* [Task objective] Could you transcribe the records below exactly, leaving out every picture?

* [Data supplied]

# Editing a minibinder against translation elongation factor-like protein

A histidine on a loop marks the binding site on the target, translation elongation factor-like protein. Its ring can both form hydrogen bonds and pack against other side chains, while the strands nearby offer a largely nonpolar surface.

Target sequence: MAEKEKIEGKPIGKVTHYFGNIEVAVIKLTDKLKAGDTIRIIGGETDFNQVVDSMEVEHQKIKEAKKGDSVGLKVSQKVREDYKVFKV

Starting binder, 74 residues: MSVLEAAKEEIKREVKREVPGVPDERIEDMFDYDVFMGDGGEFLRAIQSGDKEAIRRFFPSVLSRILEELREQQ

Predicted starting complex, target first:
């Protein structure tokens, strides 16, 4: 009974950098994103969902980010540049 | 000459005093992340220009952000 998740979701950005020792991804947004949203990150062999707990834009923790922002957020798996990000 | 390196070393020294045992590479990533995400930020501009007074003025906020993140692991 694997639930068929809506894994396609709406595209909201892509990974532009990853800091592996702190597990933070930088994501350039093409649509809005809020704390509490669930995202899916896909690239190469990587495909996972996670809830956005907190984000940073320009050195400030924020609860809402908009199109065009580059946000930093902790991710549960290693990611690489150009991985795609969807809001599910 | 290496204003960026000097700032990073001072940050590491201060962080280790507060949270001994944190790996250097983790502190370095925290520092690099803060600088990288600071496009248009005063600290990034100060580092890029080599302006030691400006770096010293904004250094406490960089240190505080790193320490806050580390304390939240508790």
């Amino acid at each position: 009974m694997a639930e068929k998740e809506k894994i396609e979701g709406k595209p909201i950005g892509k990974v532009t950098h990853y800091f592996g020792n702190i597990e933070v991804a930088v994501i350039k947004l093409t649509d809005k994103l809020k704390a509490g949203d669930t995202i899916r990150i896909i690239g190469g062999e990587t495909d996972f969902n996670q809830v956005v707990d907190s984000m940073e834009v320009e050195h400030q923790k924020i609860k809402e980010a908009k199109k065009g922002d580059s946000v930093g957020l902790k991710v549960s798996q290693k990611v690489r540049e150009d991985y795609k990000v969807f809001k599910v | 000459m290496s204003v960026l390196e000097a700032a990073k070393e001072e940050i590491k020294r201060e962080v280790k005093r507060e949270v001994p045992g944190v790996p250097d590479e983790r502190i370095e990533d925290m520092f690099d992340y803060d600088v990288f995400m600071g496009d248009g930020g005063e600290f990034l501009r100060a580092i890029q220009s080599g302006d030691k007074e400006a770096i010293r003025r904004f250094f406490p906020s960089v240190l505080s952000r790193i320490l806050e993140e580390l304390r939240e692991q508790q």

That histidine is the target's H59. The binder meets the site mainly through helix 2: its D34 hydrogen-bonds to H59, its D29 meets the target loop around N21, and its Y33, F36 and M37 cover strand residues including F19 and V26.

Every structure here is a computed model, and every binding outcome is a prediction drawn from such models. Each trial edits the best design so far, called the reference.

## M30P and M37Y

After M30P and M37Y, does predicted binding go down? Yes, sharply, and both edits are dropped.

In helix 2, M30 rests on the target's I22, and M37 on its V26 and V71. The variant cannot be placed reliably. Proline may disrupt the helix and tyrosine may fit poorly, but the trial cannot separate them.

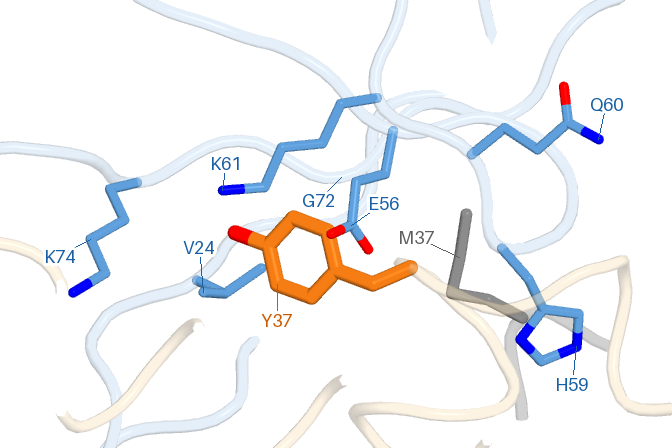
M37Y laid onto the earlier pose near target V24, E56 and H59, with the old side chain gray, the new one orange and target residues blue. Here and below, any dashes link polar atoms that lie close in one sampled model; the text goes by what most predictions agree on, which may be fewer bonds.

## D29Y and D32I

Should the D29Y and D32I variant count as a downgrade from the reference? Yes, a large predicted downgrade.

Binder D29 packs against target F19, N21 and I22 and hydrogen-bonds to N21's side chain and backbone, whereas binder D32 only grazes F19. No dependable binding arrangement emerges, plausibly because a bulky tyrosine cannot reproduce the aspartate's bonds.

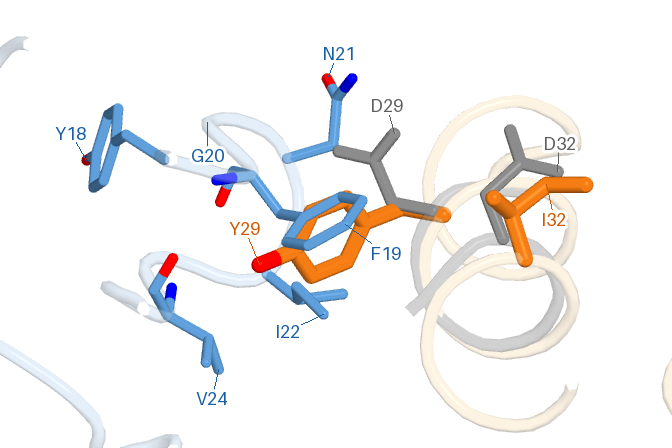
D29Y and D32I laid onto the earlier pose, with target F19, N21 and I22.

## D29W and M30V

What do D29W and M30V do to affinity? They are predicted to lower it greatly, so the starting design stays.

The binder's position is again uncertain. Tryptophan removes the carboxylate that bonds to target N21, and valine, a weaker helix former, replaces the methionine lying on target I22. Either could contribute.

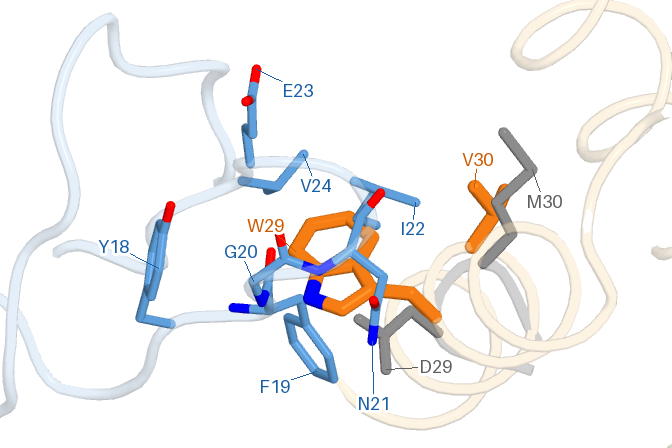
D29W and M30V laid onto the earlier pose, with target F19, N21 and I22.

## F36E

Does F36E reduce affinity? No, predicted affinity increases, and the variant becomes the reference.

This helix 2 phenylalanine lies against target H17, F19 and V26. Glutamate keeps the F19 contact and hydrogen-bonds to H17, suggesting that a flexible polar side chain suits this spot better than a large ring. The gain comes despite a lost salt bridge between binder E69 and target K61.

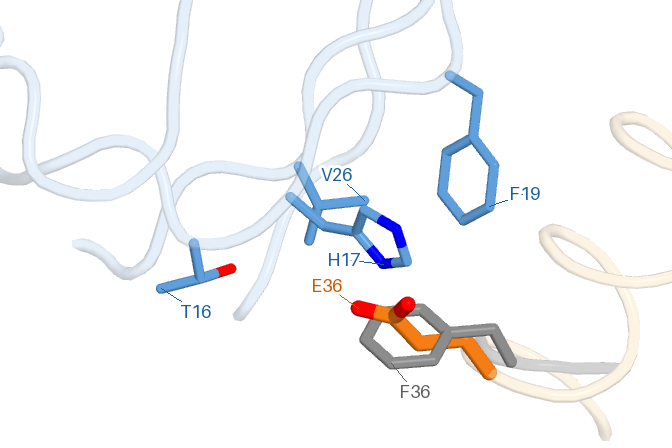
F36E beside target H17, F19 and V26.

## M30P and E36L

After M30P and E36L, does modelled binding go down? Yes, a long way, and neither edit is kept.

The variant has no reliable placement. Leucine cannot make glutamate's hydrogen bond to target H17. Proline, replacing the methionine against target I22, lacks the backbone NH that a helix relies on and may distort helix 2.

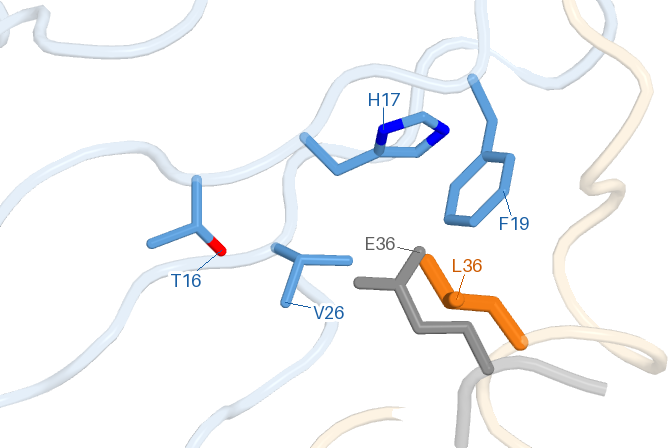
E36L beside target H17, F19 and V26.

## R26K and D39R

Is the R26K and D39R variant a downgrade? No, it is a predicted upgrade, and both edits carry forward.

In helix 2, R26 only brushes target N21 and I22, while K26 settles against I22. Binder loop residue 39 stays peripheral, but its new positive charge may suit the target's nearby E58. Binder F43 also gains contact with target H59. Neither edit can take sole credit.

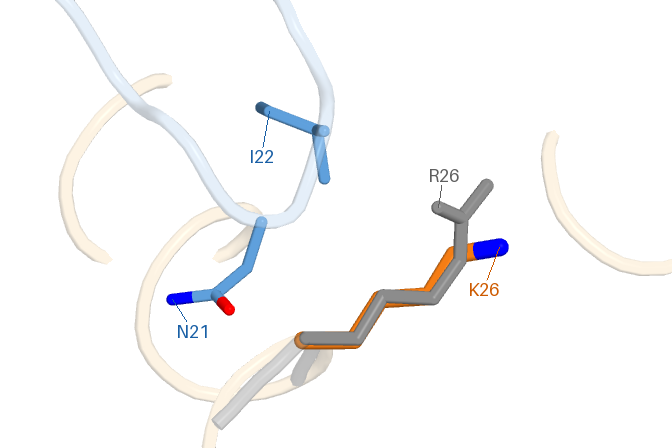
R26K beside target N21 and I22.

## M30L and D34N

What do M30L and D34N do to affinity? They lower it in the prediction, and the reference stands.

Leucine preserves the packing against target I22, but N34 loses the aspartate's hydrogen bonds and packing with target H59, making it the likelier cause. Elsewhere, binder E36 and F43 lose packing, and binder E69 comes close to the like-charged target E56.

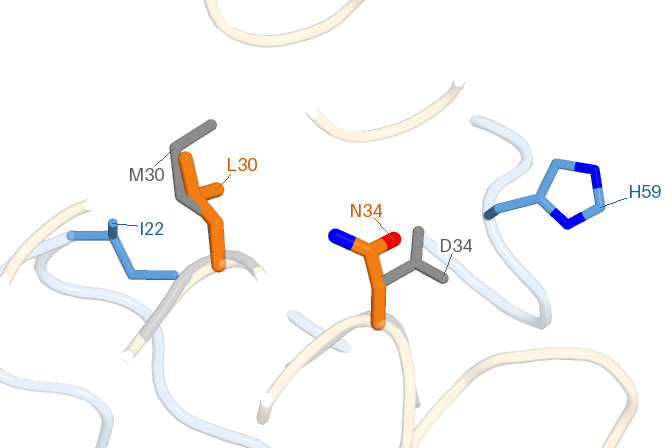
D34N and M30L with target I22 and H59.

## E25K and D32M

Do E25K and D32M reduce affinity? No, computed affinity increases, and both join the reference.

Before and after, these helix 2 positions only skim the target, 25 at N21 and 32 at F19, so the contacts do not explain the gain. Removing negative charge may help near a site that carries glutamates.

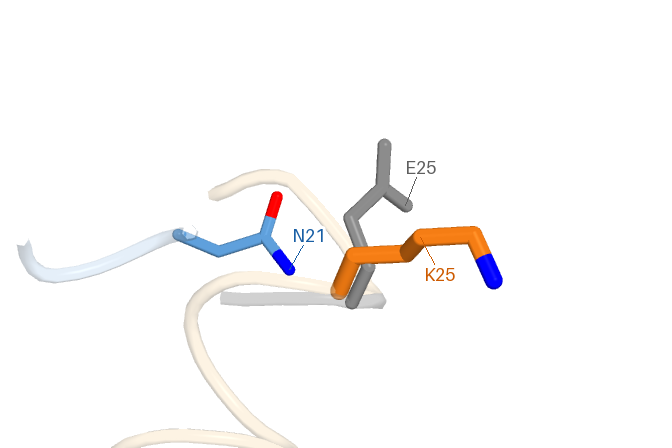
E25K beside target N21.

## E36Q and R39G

* [Answer box]
# Editing a minibinder against translation elongation factor-like protein

A histidine on a loop marks the binding site on the target, translation elongation factor-like protein. Its ring can both form hydrogen bonds and pack against other side chains, while the strands nearby offer a largely nonpolar surface.

Target sequence: MAEKEKIEGKPIGKVTHYFGNIEVAVIKLTDKLKAGDTIRIIGGETDFNQVVDSMEVEHQKIKEAKKGDSVGLKVSQKVREDYKVFKV

Starting binder, 74 residues: MSVLEAAKEEIKREVKREVPGVPDERIEDMFDYDVFMGDGGEFLRAIQSGDKEAIRRFFPSVLSRILEELREQQ

Predicted starting complex, target first:
């Protein structure tokens, strides 16, 4: 009974950098994103969902980010540049 | 000459005093992340220009952000 998740979701950005020792991804947004949203990150062999707990834009923790922002957020798996990000 | 390196070393020294045992590479990533995400930020501009007074003025906020993140692991 694997639930068929809506894994396609709406595209909201892509990974532009990853800091592996702190597990933070930088994501350039093409649509809005809020704390509490669930995202899916896909690239190469990587495909996972996670809830956005907190984000940073320009050195400030924020609860809402908009199109065009580059946000930093902790991710549960290693990611690489150009991985795609969807809001599910 | 290496204003960026000097700032990073001072940050590491201060962080280790507060949270001994944190790996250097983790502190370095925290520092690099803060600088990288600071496009248009005063600290990034100060580092890029080599302006030691400006770096010293904004250094406490960089240190505080790193320490806050580390304390939240508790």
């Amino acid at each position: 009974m694997a639930e068929k998740e809506k894994i396609e979701g709406k595209p909201i950005g892509k990974v532009t950098h990853y800091f592996g020792n702190i597990e933070v991804a930088v994501i350039k947004l093409t649509d809005k994103l809020k704390a509490g949203d669930t995202i899916r990150i896909i690239g190469g062999e990587t495909d996972f969902n996670q809830v956005v707990d907190s984000m940073e834009v320009e050195h400030q923790k924020i609860k809402e980010a908009k199109k065009g922002d580059s946000v930093g957020l902790k991710v549960s798996q290693k990611v690489r540049e150009d991985y795609k990000v969807f809001k599910v | 000459m290496s204003v960026l390196e000097a700032a990073k070393e001072e940050i590491k020294r201060e962080v280790k005093r507060e949270v001994p045992g944190v790996p250097d590479e983790r502190i370095e990533d925290m520092f690099d992340y803060d600088v990288f995400m600071g496009d248009g930020g005063e600290f990034l501009r100060a580092i890029q220009s080599g302006d030691k007074e400006a770096i010293r003025r904004f250094f406490p906020s960089v240190l505080s952000r790193i320490l806050e993140e580390l304390r939240e692991q508790q």

That histidine is the target's H59. The binder meets the site mainly through helix 2: its D34 hydrogen-bonds to H59, its D29 meets the target loop around N21, and its Y33, F36 and M37 cover strand residues including F19 and V26.

Every structure here is a computed model, and every binding outcome is a prediction drawn from such models. Each trial edits the best design so far, called the reference.

## M30P and M37Y

After M30P and M37Y, does predicted binding go down? Yes, sharply, and both edits are dropped.

In helix 2, M30 rests on the target's I22, and M37 on its V26 and V71. The variant cannot be placed reliably. Proline may disrupt the helix and tyrosine may fit poorly, but the trial cannot separate them.

M37Y laid onto the earlier pose near target V24, E56 and H59, with the old side chain gray, the new one orange and target residues blue. Here and below, any dashes link polar atoms that lie close in one sampled model; the text goes by what most predictions agree on, which may be fewer bonds.

## D29Y and D32I

Should the D29Y and D32I variant count as a downgrade from the reference? Yes, a large predicted downgrade.

Binder D29 packs against target F19, N21 and I22 and hydrogen-bonds to N21's side chain and backbone, whereas binder D32 only grazes F19. No dependable binding arrangement emerges, plausibly because a bulky tyrosine cannot reproduce the aspartate's bonds.

D29Y and D32I laid onto the earlier pose, with target F19, N21 and I22.

## D29W and M30V

What do D29W and M30V do to affinity? They are predicted to lower it greatly, so the starting design stays.

The binder's position is again uncertain. Tryptophan removes the carboxylate that bonds to target N21, and valine, a weaker helix former, replaces the methionine lying on target I22. Either could contribute.

D29W and M30V laid onto the earlier pose, with target F19, N21 and I22.

## F36E

Does F36E reduce affinity? No, predicted affinity increases, and the variant becomes the reference.

This helix 2 phenylalanine lies against target H17, F19 and V26. Glutamate keeps the F19 contact and hydrogen-bonds to H17, suggesting that a flexible polar side chain suits this spot better than a large ring. The gain comes despite a lost salt bridge between binder E69 and target K61.

F36E beside target H17, F19 and V26.

## M30P and E36L

After M30P and E36L, does modelled binding go down? Yes, a long way, and neither edit is kept.

The variant has no reliable placement. Leucine cannot make glutamate's hydrogen bond to target H17. Proline, replacing the methionine against target I22, lacks the backbone NH that a helix relies on and may distort helix 2.

E36L beside target H17, F19 and V26.

## R26K and D39R

Is the R26K and D39R variant a downgrade? No, it is a predicted upgrade, and both edits carry forward.

In helix 2, R26 only brushes target N21 and I22, while K26 settles against I22. Binder loop residue 39 stays peripheral, but its new positive charge may suit the target's nearby E58. Binder F43 also gains contact with target H59. Neither edit can take sole credit.

R26K beside target N21 and I22.

## M30L and D34N

What do M30L and D34N do to affinity? They lower it in the prediction, and the reference stands.

Leucine preserves the packing against target I22, but N34 loses the aspartate's hydrogen bonds and packing with target H59, making it the likelier cause. Elsewhere, binder E36 and F43 lose packing, and binder E69 comes close to the like-charged target E56.

D34N and M30L with target I22 and H59.

## E25K and D32M

Do E25K and D32M reduce affinity? No, computed affinity increases, and both join the reference.

Before and after, these helix 2 positions only skim the target, 25 at N21 and 32 at F19, so the contacts do not explain the gain. Removing negative charge may help near a site that carries glutamates.

E25K beside target N21.

## E36Q and R39G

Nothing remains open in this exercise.